陶麥頭也不回,想到方傾墨的舉止和職業,猜他一定見過不少不回做飯的女人,“也不是人人都喜歡進廚房,你看那些上流社會的小姐們,她們生長的家裡從小就有專門做飯的廚師,天天各種美味伺候着,有幾個還需要自己動手?”
方傾墨略一思索,“確實是。”
忙乎了一會兒,陶麥做了三菜一湯,兩個人圍在一張足夠坐十個人的餐桌上吃的心滿意足,方傾墨不住地誇陶麥,陶麥笑呵呵地接受,其實方傾墨不生氣時,還是很好相處的,甚至稱得上隨和。
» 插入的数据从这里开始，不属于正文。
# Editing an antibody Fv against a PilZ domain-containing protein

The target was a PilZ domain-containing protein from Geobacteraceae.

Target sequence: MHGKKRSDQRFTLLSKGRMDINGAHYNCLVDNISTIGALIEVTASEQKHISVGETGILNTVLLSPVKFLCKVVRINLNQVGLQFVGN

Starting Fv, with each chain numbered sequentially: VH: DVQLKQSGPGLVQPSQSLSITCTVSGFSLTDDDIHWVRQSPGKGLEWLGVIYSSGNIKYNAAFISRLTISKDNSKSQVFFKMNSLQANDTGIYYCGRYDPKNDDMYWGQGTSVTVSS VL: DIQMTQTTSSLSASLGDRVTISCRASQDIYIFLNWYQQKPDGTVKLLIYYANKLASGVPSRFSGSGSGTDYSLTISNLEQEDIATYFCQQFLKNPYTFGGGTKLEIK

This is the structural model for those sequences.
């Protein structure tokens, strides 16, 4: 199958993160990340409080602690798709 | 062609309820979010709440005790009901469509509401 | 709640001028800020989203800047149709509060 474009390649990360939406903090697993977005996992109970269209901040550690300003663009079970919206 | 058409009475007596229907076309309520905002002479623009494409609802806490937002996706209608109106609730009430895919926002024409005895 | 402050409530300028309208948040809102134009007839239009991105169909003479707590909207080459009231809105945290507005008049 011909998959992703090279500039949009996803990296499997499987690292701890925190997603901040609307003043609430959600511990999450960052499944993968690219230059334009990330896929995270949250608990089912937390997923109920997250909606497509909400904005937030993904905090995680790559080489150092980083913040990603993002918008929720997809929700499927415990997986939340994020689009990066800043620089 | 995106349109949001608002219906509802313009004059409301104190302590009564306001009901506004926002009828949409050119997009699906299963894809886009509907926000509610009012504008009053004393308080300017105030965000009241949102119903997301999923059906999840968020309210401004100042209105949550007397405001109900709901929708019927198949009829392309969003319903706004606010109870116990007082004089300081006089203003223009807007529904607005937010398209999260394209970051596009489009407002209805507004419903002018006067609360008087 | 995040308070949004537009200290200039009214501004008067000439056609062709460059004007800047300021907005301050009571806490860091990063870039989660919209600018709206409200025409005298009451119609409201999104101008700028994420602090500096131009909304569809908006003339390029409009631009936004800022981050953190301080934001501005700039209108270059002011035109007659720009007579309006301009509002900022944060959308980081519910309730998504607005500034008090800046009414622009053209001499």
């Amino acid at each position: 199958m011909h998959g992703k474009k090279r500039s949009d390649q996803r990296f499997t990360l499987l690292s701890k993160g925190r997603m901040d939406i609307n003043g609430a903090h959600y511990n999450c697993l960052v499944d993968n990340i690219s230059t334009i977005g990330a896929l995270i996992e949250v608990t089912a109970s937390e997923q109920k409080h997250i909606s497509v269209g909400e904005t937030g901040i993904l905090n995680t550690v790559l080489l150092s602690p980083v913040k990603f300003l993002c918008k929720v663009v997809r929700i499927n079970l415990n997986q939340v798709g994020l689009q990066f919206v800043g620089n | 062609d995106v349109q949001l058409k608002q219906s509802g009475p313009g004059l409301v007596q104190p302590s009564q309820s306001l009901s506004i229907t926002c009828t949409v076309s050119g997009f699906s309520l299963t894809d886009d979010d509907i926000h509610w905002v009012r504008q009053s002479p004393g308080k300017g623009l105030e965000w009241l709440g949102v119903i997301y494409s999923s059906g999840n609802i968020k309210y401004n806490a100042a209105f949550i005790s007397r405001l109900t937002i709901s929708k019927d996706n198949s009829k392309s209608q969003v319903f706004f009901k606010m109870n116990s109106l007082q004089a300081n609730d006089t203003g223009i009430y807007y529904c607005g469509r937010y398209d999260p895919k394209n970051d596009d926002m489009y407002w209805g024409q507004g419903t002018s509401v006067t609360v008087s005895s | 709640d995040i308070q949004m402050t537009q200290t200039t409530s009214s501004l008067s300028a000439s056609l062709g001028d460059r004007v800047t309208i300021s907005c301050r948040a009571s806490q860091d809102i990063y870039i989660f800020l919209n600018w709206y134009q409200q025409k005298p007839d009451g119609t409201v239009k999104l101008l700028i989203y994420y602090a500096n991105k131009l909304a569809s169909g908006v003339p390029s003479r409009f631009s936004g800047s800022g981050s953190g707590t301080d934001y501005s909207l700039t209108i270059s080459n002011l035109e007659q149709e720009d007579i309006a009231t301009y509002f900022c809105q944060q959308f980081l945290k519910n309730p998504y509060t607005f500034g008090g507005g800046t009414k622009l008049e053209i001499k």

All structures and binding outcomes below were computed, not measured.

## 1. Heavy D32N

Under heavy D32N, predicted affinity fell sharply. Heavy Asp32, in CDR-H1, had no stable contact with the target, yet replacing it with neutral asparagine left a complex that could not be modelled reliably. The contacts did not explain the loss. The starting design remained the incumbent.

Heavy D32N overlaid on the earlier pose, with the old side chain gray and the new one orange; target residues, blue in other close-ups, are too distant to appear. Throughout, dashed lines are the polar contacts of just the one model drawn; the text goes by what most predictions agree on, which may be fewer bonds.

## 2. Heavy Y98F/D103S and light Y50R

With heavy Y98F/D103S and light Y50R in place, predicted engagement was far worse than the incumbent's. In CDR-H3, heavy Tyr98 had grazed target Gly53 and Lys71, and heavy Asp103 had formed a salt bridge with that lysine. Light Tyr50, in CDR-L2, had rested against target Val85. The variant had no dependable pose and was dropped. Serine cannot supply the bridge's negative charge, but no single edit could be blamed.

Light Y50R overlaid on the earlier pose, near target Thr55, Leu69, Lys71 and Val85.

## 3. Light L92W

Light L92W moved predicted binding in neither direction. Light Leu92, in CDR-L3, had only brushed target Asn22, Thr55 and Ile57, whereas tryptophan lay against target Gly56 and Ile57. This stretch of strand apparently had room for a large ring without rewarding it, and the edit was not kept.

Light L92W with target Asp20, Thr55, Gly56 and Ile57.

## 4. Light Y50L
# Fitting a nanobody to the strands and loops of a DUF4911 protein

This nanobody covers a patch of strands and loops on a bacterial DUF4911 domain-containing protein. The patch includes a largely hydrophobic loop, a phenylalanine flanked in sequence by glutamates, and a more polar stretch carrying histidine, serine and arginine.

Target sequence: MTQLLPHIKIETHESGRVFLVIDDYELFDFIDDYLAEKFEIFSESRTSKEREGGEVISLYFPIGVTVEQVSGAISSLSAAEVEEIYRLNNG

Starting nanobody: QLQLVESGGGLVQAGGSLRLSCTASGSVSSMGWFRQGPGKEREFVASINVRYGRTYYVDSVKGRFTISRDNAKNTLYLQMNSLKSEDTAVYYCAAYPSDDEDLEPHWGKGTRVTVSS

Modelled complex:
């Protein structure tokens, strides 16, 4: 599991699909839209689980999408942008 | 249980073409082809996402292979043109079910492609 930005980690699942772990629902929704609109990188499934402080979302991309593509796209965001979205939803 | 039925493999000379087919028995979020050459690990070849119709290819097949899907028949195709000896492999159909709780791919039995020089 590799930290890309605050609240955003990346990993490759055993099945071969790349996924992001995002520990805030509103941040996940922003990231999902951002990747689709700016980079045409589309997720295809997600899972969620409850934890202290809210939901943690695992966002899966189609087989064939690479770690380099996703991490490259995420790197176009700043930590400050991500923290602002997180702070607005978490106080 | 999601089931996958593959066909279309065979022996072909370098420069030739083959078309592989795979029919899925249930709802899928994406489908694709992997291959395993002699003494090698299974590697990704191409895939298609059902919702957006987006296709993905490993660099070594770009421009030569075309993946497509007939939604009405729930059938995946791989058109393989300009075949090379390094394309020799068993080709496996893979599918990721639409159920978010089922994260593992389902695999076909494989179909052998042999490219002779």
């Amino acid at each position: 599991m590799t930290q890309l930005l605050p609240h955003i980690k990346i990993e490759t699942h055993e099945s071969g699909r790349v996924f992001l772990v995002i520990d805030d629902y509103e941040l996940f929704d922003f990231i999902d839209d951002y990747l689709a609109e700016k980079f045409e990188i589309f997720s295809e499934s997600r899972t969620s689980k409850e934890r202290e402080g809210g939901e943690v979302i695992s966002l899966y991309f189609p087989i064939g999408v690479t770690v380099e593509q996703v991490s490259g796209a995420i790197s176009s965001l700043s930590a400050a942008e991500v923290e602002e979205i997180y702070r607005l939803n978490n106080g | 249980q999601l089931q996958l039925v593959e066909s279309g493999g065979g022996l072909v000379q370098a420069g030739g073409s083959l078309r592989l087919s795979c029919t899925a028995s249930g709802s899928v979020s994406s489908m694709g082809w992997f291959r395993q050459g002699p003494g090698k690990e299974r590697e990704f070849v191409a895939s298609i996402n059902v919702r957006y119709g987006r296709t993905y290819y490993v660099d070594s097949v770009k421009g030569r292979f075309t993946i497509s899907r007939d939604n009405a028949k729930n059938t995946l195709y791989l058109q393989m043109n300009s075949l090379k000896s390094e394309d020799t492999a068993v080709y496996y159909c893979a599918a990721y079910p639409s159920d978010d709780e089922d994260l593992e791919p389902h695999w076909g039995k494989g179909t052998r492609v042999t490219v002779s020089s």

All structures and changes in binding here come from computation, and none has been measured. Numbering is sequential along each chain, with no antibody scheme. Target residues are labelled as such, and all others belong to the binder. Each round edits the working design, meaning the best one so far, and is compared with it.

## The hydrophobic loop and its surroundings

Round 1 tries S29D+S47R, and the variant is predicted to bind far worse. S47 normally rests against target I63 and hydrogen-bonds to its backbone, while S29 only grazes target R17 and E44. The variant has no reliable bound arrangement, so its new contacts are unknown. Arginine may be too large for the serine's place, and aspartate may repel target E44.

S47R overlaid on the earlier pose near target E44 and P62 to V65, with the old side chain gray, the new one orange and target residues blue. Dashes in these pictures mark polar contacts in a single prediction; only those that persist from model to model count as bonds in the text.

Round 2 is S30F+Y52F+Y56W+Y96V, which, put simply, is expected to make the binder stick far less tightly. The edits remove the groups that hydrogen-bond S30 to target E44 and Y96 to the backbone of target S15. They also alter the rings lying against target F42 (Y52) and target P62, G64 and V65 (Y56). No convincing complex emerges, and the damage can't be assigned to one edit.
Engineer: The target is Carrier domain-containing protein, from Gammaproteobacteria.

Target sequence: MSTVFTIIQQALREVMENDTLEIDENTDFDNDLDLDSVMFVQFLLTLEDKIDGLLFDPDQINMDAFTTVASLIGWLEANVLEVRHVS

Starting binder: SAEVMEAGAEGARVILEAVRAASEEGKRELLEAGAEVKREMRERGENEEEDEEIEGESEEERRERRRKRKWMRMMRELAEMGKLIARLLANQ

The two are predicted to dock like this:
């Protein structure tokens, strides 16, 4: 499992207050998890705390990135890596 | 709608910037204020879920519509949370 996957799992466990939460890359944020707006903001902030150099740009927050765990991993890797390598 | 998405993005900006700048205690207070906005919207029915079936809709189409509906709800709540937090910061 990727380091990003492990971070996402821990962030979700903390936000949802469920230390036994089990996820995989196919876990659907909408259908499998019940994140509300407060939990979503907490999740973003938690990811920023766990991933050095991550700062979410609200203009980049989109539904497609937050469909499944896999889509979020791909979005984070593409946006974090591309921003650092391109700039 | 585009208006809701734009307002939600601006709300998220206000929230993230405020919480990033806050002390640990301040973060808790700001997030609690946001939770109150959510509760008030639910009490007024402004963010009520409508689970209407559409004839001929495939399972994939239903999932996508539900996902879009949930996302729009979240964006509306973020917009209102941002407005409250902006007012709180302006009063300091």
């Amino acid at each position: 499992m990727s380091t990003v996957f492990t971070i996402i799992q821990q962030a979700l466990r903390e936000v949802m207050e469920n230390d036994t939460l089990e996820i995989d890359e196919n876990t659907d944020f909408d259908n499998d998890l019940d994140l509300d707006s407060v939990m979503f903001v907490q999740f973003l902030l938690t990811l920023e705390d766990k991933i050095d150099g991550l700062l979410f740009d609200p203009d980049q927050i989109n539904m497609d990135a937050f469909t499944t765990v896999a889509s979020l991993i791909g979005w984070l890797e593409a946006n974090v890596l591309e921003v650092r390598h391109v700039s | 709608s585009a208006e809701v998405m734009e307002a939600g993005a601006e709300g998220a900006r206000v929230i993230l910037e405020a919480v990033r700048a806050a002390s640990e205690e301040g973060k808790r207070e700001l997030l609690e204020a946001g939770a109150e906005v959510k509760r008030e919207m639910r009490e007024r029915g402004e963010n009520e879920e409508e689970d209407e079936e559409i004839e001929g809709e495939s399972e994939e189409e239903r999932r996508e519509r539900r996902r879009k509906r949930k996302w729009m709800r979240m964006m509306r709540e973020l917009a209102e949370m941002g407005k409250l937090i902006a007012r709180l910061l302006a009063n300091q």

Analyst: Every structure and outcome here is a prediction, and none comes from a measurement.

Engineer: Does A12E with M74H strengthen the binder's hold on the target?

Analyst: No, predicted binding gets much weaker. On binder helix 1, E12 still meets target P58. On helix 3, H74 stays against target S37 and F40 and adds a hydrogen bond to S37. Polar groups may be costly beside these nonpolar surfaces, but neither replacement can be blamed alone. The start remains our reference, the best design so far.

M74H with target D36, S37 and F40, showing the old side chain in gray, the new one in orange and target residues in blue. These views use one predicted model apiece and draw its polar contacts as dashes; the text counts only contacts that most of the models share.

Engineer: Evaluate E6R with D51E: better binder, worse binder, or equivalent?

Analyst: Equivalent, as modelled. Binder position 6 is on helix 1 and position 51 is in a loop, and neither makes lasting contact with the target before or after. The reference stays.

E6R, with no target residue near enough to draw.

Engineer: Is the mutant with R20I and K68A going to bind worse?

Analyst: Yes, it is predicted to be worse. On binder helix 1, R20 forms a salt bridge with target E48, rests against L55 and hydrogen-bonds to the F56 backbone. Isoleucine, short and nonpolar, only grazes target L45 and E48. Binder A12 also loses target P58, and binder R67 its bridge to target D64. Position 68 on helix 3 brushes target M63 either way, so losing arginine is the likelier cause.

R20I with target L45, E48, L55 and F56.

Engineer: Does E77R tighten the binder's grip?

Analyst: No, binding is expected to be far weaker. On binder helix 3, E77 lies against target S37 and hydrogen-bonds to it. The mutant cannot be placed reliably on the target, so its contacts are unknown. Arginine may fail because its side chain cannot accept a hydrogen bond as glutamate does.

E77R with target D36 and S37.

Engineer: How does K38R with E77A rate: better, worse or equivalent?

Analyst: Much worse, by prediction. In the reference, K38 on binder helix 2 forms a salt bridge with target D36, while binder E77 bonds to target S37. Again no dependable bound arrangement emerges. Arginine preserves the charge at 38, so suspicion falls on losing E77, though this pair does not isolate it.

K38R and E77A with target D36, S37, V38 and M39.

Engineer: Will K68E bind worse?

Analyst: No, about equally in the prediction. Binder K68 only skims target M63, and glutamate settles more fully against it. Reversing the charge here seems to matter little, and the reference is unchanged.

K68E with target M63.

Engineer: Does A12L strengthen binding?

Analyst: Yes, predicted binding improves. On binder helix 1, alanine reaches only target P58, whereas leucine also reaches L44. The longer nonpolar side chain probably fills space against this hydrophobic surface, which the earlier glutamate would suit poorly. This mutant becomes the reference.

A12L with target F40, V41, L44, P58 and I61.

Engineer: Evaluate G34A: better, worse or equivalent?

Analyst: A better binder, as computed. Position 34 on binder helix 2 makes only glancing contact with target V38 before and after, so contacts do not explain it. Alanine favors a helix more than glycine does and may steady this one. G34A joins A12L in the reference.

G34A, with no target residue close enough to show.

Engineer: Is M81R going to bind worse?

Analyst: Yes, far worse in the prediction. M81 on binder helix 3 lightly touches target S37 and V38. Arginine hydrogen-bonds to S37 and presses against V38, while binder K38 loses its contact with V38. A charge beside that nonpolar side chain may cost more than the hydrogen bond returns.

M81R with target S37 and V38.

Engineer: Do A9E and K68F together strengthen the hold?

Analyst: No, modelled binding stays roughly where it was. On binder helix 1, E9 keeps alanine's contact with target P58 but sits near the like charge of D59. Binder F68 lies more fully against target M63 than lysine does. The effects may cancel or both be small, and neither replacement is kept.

飯畢,方傾墨爲了表示自己不是吃白食的主動收拾碗筷並自己去洗,可惜還沒洗好,他已經失手打碎了一個碗碟,陶麥看不下去了,把他推到一邊,“算了,還是我來吧。”
方傾墨的手上還站着洗滌劑搓出的泡沫,他在另一邊的水龍頭下衝乾淨,轉過身見陶麥已經動作迅速地洗好並放進消毒櫃裡了,他上前,纖長有力的手指伸到半空中才陶麥脖子邊上甩了甩,一股涼意驚得陶麥啊了一聲,回頭,正對上方傾墨盈滿捉弄笑意的眼睛,她站直身子不甘示弱地也朝他甩了過去,幾滴零星的水珠兒飛到方傾墨的臉上,方傾墨呵呵一笑,伸長手臂就去撓陶麥的癢處,陶麥最怕癢了,咯咯笑着躲開,方傾墨見她笑的可愛,不禁窮追猛打,陶麥只得閃躲着身子避開他靈活四移的手,兩個人頓時笑鬧做一團。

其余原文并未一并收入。